(Stored records)
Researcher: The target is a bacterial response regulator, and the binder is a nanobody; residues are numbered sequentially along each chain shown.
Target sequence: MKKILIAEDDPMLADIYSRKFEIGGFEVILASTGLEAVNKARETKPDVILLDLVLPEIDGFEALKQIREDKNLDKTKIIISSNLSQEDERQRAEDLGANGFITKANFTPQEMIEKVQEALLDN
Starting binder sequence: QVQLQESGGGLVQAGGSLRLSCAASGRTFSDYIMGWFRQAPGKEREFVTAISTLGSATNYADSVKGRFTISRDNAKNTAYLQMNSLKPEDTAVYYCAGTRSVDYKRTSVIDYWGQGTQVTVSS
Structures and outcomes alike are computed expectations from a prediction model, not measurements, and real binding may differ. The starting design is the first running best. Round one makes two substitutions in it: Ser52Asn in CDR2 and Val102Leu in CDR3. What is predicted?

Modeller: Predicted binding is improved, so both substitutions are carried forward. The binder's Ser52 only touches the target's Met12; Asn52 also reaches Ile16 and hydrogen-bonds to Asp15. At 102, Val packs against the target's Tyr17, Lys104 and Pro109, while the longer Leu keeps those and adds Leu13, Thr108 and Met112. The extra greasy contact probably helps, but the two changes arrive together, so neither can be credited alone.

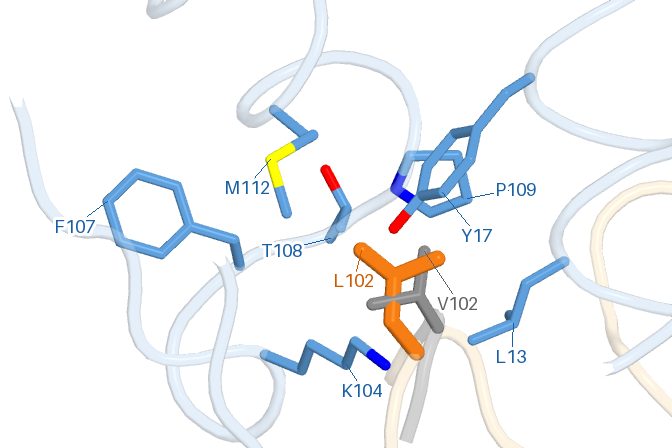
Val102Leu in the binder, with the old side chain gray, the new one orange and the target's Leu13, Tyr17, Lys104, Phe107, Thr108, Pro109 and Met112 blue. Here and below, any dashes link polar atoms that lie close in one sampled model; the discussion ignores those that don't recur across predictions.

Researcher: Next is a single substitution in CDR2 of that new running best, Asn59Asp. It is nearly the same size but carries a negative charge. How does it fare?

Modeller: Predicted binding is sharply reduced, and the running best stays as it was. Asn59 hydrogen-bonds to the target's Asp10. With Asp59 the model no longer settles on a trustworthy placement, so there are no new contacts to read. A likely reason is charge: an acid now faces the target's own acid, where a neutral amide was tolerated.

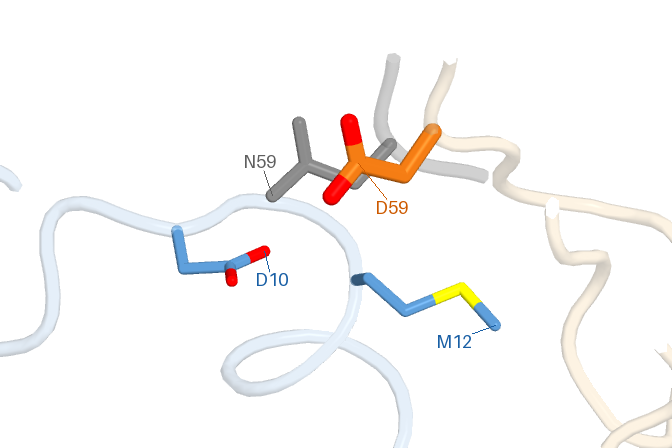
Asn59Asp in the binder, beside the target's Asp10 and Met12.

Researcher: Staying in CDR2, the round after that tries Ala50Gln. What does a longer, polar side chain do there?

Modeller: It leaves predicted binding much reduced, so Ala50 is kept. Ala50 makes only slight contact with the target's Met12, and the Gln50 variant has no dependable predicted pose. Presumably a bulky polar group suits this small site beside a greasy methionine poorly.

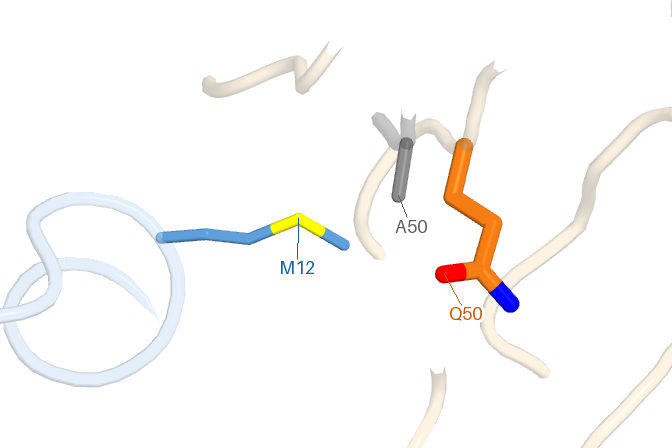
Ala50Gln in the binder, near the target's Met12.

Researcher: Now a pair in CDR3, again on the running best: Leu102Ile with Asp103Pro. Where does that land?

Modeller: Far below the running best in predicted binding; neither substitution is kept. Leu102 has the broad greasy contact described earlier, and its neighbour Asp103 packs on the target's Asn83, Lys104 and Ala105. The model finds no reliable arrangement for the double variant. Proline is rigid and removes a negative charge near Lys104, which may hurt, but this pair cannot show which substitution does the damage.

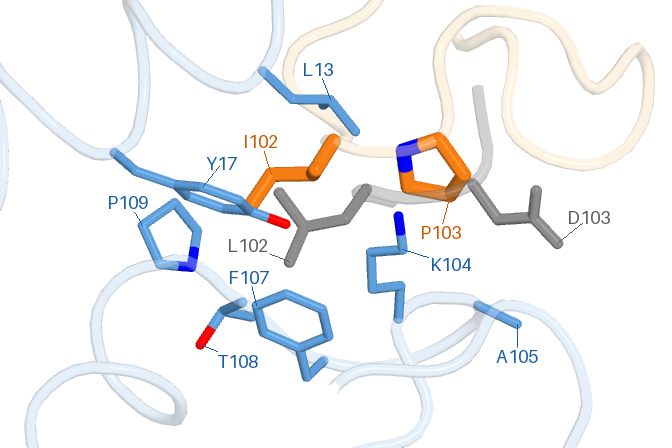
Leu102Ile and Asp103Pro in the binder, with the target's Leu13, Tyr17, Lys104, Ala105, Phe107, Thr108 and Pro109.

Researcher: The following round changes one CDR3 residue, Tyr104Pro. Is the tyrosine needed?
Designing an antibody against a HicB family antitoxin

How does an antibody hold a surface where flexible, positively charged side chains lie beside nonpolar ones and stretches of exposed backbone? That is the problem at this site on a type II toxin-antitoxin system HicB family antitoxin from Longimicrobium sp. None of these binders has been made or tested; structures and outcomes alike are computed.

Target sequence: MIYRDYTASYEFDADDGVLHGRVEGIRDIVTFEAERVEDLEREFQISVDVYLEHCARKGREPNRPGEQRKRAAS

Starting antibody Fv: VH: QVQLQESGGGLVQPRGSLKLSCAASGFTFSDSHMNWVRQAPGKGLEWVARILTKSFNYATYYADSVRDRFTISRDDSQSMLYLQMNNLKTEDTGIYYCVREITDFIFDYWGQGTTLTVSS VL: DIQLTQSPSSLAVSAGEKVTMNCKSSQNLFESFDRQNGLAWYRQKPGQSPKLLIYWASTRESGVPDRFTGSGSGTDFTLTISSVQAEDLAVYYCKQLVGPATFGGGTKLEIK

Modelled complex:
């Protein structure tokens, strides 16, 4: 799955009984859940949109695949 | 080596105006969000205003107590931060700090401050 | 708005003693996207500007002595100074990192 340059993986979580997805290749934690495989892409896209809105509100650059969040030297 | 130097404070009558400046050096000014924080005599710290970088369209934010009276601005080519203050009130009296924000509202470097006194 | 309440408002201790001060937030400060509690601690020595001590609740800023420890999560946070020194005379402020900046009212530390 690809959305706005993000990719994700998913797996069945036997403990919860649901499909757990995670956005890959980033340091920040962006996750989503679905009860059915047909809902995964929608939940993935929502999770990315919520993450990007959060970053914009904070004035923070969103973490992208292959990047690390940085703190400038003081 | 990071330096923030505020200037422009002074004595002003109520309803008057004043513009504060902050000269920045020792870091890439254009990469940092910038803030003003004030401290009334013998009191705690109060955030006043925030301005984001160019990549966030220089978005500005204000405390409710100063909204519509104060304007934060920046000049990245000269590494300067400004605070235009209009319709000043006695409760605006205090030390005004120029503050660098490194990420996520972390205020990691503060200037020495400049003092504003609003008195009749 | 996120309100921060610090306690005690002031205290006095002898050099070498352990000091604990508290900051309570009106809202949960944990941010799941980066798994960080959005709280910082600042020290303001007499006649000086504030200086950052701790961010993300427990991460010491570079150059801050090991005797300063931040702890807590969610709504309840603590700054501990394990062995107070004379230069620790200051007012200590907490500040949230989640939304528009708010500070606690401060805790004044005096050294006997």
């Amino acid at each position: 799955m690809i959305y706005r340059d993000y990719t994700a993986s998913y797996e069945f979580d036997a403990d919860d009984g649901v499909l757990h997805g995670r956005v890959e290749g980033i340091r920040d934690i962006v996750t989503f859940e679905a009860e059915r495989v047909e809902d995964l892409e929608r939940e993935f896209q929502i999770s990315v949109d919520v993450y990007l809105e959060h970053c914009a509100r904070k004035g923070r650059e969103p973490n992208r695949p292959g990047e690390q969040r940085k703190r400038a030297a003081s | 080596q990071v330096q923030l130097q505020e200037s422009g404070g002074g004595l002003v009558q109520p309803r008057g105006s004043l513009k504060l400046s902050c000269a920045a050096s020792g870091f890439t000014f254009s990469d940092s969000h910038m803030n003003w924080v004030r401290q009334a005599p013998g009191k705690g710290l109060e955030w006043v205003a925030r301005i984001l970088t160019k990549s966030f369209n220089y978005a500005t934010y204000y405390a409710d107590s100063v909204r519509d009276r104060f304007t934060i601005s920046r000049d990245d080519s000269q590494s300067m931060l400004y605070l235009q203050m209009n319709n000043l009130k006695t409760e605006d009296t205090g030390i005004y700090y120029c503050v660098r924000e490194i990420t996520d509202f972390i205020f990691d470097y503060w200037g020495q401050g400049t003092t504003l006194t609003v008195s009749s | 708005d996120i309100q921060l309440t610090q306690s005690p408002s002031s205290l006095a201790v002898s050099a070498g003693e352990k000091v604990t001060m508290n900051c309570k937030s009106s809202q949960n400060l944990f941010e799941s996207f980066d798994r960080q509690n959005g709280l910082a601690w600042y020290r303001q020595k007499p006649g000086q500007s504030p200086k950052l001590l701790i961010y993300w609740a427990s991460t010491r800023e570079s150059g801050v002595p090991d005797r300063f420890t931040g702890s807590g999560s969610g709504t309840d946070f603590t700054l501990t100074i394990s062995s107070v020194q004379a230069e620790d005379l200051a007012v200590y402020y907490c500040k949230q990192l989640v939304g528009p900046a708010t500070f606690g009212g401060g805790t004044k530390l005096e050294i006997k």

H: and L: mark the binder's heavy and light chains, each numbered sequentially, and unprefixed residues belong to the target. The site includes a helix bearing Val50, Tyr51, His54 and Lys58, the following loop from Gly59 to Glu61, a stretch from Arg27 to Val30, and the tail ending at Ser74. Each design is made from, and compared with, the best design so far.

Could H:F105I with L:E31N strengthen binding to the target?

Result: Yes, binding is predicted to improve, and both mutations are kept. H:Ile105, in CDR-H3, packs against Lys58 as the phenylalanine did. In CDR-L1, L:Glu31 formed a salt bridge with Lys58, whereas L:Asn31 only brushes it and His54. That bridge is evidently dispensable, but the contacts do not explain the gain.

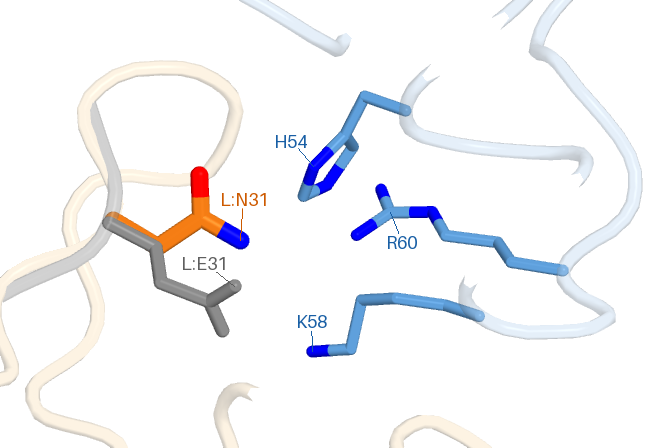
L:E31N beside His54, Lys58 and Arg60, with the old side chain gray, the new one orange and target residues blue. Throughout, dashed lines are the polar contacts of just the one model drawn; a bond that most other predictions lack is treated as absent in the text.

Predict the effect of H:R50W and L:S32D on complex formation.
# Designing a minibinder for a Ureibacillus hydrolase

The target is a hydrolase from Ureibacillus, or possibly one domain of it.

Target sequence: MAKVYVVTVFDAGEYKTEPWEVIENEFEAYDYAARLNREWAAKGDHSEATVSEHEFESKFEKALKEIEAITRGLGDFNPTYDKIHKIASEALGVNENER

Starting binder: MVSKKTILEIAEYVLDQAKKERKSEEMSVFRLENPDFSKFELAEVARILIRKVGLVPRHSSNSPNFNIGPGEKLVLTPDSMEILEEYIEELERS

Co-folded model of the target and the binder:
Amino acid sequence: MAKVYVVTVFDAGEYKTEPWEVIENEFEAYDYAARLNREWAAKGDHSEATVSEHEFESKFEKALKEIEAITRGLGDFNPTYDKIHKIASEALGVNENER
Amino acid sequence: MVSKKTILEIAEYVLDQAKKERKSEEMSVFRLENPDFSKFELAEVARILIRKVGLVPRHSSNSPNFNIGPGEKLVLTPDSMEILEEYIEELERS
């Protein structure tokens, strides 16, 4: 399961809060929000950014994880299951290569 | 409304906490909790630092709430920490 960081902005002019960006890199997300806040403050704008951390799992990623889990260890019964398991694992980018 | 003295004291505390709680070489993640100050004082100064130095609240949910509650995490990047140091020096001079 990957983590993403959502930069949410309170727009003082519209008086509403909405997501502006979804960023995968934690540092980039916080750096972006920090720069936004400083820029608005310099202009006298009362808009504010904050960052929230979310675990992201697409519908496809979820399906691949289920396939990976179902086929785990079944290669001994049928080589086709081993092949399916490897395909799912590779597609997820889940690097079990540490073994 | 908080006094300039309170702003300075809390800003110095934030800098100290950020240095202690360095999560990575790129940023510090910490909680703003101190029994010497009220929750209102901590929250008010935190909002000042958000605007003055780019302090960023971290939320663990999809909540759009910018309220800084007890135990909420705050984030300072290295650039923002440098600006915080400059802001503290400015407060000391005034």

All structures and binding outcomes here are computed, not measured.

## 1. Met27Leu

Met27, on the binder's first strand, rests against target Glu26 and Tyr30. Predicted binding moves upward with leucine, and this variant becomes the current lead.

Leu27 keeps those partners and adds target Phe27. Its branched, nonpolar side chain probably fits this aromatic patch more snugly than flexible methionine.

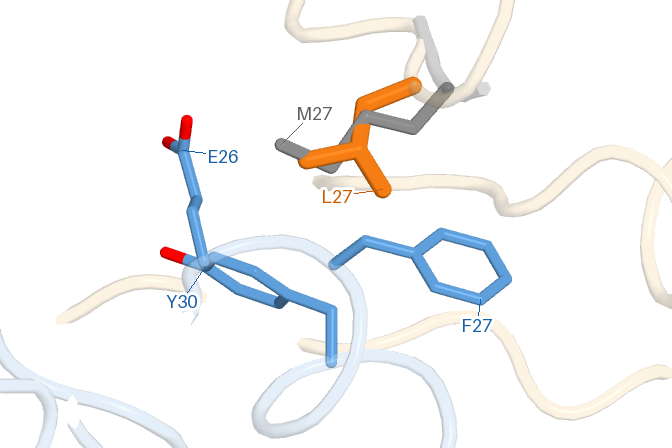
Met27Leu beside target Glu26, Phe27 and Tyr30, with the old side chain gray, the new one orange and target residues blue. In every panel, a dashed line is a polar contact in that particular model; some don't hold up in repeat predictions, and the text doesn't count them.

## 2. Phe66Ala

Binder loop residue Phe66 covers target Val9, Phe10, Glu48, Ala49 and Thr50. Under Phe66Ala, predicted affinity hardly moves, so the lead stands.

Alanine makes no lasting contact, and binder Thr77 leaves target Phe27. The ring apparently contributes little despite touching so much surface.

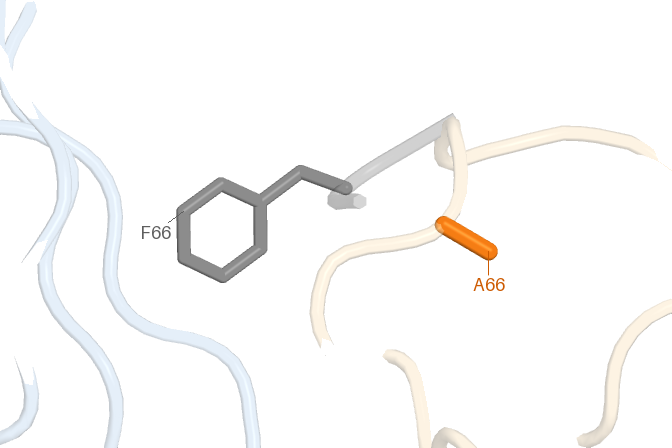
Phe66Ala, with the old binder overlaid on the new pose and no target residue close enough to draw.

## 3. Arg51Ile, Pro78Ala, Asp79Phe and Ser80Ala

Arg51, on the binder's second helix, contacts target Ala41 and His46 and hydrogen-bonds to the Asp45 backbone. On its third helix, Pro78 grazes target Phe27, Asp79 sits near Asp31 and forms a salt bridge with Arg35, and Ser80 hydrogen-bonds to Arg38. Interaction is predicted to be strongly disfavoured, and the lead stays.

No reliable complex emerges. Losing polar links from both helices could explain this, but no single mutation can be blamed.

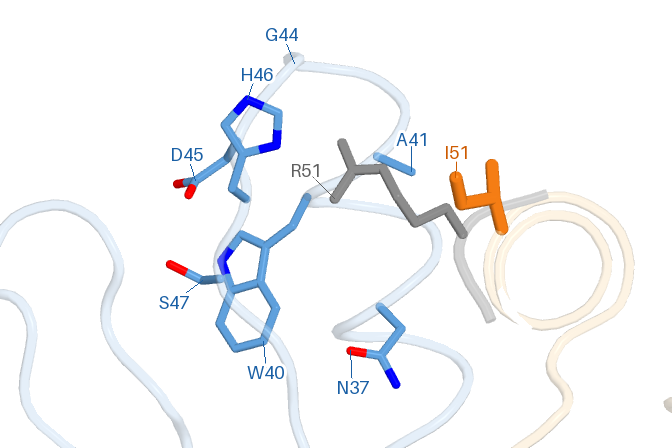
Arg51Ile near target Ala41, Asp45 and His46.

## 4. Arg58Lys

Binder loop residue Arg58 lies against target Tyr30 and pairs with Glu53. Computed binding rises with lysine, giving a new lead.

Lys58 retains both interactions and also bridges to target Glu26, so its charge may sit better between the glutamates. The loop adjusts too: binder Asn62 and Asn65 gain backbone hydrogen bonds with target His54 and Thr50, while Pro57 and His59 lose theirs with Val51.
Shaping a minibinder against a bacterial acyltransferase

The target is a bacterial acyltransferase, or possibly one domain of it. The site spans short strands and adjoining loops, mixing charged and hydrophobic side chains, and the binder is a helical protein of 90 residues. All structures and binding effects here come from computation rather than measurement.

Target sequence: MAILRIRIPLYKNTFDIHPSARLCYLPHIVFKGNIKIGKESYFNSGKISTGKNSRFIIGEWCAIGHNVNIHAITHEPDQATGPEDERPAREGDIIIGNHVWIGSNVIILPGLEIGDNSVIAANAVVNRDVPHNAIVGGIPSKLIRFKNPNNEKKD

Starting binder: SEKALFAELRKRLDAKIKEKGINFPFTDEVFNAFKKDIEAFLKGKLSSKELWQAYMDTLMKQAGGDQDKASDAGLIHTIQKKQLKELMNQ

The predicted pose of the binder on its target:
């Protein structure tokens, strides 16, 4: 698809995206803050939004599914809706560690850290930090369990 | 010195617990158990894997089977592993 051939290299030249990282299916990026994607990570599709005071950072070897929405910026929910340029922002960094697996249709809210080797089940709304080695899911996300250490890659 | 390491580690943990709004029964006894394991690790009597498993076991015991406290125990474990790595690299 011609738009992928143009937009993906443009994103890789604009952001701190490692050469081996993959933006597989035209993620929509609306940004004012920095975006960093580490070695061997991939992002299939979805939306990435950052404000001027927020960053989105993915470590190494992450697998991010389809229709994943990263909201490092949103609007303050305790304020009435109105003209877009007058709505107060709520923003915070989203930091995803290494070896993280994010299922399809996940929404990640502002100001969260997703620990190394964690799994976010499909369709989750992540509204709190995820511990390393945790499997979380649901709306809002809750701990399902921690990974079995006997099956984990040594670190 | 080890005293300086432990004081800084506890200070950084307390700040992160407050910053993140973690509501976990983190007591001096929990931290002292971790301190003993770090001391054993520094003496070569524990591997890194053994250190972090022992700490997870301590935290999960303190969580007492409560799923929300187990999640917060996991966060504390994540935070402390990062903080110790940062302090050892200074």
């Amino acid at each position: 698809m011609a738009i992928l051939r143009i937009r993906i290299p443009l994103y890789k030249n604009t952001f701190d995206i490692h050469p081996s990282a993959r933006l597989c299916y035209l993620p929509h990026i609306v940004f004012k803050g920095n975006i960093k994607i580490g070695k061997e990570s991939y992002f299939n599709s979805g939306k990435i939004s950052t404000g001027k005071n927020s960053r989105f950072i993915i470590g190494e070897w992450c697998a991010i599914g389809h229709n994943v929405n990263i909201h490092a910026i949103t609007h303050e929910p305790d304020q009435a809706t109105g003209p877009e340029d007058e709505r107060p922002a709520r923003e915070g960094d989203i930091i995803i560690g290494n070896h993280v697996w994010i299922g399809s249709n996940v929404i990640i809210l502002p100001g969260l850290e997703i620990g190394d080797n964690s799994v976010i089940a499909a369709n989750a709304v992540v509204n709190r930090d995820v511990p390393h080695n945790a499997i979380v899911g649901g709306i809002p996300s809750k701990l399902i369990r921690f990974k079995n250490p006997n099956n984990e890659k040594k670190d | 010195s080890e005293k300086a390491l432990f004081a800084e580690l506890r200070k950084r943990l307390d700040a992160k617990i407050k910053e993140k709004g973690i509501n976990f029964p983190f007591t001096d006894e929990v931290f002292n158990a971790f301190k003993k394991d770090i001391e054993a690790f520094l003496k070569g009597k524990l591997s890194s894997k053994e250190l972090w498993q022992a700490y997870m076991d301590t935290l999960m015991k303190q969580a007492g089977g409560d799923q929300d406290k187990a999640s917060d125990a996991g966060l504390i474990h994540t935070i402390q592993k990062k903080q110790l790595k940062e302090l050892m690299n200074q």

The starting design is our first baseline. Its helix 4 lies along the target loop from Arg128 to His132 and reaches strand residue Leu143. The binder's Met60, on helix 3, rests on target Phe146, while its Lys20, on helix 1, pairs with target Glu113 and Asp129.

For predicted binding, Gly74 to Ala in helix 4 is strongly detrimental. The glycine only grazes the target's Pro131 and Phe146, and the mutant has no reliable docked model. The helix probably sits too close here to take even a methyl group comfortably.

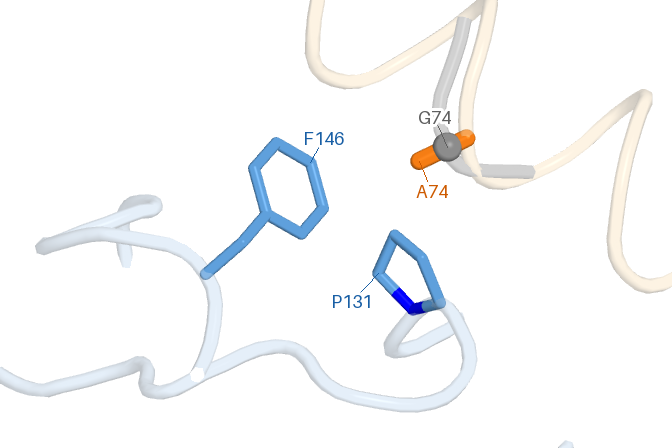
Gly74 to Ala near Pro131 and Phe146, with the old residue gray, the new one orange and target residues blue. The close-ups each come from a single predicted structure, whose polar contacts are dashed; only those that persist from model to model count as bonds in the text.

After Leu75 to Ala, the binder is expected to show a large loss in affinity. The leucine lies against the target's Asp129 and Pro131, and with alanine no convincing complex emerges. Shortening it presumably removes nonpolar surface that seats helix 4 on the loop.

▶ [WHAT THE EXERCISE ASKS]: Output all lines from the beginning of the data up to the line holding "Modeller: Predicted binding is improved, so", that line included, exactly as written.

▶ [RESPONSE BOX]:
Researcher: The target is a bacterial response regulator, and the binder is a nanobody; residues are numbered sequentially along each chain shown.
Target sequence: MKKILIAEDDPMLADIYSRKFEIGGFEVILASTGLEAVNKARETKPDVILLDLVLPEIDGFEALKQIREDKNLDKTKIIISSNLSQEDERQRAEDLGANGFITKANFTPQEMIEKVQEALLDN
Starting binder sequence: QVQLQESGGGLVQAGGSLRLSCAASGRTFSDYIMGWFRQAPGKEREFVTAISTLGSATNYADSVKGRFTISRDNAKNTAYLQMNSLKPEDTAVYYCAGTRSVDYKRTSVIDYWGQGTQVTVSS
Structures and outcomes alike are computed expectations from a prediction model, not measurements, and real binding may differ. The starting design is the first running best. Round one makes two substitutions in it: Ser52Asn in CDR2 and Val102Leu in CDR3. What is predicted?

Modeller: Predicted binding is improved, so both substitutions are carried forward. The binder's Ser52 only touches the target's Met12; Asn52 also reaches Ile16 and hydrogen-bonds to Asp15. At 102, Val packs against the target's Tyr17, Lys104 and Pro109, while the longer Leu keeps those and adds Leu13, Thr108 and Met112. The extra greasy contact probably helps, but the two changes arrive together, so neither can be credited alone.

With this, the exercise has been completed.